Cuando llegué a la pista vi que muchos habíamos tenido la misma idea y me sumé a la cola de coches. Pensé que íbamos con lentitud obedeciendo la indicación del cartel redondo con un veinte, pero cuando llegué a la altura del molino y divisé la bahía la cola de coches se perdió del alcance de mi vista y un gran vehículo nos adelantó al resto, dejándonos inmersos en una nube de polvo y confusión.

Bauticé a esta aglomeración como el “síndrome del suplemento” e intenté darme la vuelta antes de quedarme embotellada, pero era demasiado tarde y ya formaba parte de un interminable gusano que avanzaba hacia el paraíso.

Al cabo de una hora llegué a Mónsul soñando con darme un baño, pero como no pude aparcar y no conocía la zona di media vuelta y volví a formar parte de la caravana que volvía en sentido contrario, donde de nuevo, como escapados de un pelotón ciclista, los coches más grandes hacían adelantamientos imposibles envolviéndonos al resto de lo mortales en una gran polvareda.
Foto: Camino cerca de las Calas de Barronal, © AP

Al día siguiente decidí ir a Cala San Pedro. Pensé que como había que andar bastante habría menos gente. Tal como decía mi guía, allí estaba el Peñón Negro y detrás el paraíso. Avancé por el sendero cerca de una hora hasta divisar la cala, ¡cielos, era un camping!, pero sin servicios, lo que hizo imposible los paseos por los alrededores de la singular cortijada. Me acerqué a la playa inmersa en un ambiente juvenil y festivo, pero Cala San Pedro se había quedado pequeña. De nuevo pensé en el “síndrome del suplemento”. Vi cómo entraban barcas hasta la orilla trayendo visitantes y aproveché para huir de vuelta en una de ellas.

Foto: Camino de la Playa de Mónsul, © Amigos del Parque

Al día siguiente me fui andando a Genoveses por la montaña. La entrada al camino era un trozo de pista ancha que encontré después de pasar por una enorme edificación fantasma y varios montones de escombro.
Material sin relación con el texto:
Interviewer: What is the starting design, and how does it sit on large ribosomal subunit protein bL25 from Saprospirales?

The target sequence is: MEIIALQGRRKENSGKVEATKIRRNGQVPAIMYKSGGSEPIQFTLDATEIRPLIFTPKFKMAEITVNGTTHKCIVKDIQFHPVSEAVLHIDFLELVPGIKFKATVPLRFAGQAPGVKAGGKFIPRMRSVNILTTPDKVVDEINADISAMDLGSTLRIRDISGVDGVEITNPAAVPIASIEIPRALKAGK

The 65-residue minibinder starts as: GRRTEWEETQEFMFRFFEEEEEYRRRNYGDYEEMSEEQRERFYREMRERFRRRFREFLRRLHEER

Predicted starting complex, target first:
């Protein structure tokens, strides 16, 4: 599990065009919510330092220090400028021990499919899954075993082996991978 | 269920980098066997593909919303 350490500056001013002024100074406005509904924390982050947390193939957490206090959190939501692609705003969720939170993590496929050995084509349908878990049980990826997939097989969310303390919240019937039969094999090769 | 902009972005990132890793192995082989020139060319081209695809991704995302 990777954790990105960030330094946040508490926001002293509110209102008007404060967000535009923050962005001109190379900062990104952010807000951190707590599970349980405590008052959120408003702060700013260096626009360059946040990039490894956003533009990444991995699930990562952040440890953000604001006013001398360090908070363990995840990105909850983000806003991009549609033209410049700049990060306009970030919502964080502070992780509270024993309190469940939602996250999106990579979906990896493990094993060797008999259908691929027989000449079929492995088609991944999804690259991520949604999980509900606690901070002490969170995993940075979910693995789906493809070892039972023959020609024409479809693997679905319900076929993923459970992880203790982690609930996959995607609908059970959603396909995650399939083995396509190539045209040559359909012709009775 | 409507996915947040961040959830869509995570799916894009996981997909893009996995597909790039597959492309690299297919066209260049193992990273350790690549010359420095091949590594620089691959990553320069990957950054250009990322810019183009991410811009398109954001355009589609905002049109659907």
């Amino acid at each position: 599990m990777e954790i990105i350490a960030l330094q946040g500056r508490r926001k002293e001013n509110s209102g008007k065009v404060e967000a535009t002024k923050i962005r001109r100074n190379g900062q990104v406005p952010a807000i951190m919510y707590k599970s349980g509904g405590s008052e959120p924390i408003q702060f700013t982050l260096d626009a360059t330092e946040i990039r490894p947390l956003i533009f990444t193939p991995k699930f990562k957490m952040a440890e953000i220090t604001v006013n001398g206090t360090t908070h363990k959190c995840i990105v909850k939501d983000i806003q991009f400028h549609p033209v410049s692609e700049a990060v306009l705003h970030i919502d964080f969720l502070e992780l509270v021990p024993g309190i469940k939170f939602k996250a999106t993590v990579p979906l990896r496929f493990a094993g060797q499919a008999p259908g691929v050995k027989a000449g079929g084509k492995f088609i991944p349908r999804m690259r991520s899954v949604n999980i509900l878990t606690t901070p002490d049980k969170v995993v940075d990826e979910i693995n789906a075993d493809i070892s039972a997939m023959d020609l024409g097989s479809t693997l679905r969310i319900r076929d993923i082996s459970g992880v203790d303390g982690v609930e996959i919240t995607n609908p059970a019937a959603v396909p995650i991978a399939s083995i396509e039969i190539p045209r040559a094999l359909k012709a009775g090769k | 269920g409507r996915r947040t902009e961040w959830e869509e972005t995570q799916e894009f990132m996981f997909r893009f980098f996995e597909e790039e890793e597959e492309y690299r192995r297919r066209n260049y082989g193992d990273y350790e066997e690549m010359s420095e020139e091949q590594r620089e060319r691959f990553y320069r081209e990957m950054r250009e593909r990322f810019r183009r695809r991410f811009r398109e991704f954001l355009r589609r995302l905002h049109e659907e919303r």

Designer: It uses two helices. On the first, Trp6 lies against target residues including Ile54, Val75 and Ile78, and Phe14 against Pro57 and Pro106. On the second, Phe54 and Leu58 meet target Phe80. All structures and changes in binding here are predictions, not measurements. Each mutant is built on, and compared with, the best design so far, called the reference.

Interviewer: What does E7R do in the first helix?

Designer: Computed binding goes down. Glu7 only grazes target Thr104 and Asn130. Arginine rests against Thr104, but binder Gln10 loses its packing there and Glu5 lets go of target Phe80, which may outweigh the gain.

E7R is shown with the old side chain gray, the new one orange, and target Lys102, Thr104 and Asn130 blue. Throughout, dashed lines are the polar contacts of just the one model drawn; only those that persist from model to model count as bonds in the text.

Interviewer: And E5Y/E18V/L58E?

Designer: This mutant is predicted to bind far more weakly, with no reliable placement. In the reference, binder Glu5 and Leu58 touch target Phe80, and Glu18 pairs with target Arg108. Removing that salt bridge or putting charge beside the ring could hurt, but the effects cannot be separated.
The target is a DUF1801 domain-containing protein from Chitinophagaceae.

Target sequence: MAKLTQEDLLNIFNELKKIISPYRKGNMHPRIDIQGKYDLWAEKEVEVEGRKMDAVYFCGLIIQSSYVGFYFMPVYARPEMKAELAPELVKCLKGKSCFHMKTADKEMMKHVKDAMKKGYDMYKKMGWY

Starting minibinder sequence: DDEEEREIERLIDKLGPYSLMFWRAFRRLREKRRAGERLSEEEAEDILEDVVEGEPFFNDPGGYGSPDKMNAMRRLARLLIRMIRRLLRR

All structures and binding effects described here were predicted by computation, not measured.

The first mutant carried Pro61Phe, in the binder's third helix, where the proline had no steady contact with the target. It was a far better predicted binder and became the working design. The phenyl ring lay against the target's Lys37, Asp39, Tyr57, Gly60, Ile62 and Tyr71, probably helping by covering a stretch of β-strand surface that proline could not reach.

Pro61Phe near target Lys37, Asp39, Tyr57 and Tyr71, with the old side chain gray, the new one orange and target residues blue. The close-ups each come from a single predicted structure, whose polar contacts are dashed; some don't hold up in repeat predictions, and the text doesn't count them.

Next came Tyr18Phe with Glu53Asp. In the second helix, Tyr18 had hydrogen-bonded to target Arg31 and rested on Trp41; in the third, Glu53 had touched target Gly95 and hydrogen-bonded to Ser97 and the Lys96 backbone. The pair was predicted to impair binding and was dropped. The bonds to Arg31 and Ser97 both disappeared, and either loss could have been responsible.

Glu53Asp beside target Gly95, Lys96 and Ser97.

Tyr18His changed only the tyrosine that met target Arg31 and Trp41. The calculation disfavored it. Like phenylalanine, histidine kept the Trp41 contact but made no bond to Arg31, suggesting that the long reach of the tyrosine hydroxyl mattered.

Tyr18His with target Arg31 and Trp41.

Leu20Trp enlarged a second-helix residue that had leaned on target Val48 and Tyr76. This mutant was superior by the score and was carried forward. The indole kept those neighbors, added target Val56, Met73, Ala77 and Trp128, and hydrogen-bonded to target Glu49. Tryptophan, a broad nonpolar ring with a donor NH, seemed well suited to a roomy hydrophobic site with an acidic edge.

Por la pista había neveras, restos de tuberías semienterradas que no iban a ninguna parte, pendientes con piedras amontonadas de otras montañas, una lavadora... pero al fin llegué a un sendero que bajaba, tal como decía mi guía, entre

tomillo y esparto, viendo la bahía en todo su esplendor y acercándome al paraíso. Cuando llegué hasta la misma playa confirmé que el hormiguero que divisaba desde arriba era real y pensé de nuevo en el “síndrome del suplemento”.

Dejé el macuto en la orilla y me di al fin un baño. Soy una persona normal y no me molesta la gente, pero cuando me pasó al lado una moto de agua haciendo directamente su salida desde la playa me asusté bastante. Cuando salí del agua un perro grandote levantaba ya la pata sobre mi macuto dejándolo hecho un asco. Como había mojado mi toalla me senté en la arena, lo cual en una playa como las de las fotos habría sido idílico, pero aquí tuve que apartar antes una botella vacía, un zapato viejo y un montón de colillas. Me volví por el frágil sendero que olía a tomillo dejando paso a un grupo de excursionistas que parecía no verlo y lo pisaba con sus grandes botas.

Tal vez quedara alguna playa más tranquila pero no supe encontrarla. Los habitantes estaban tan ocupados con la temporada, los puntos de información tan llenos y los veraneantes de tan mal humor que no me atreví a preguntar.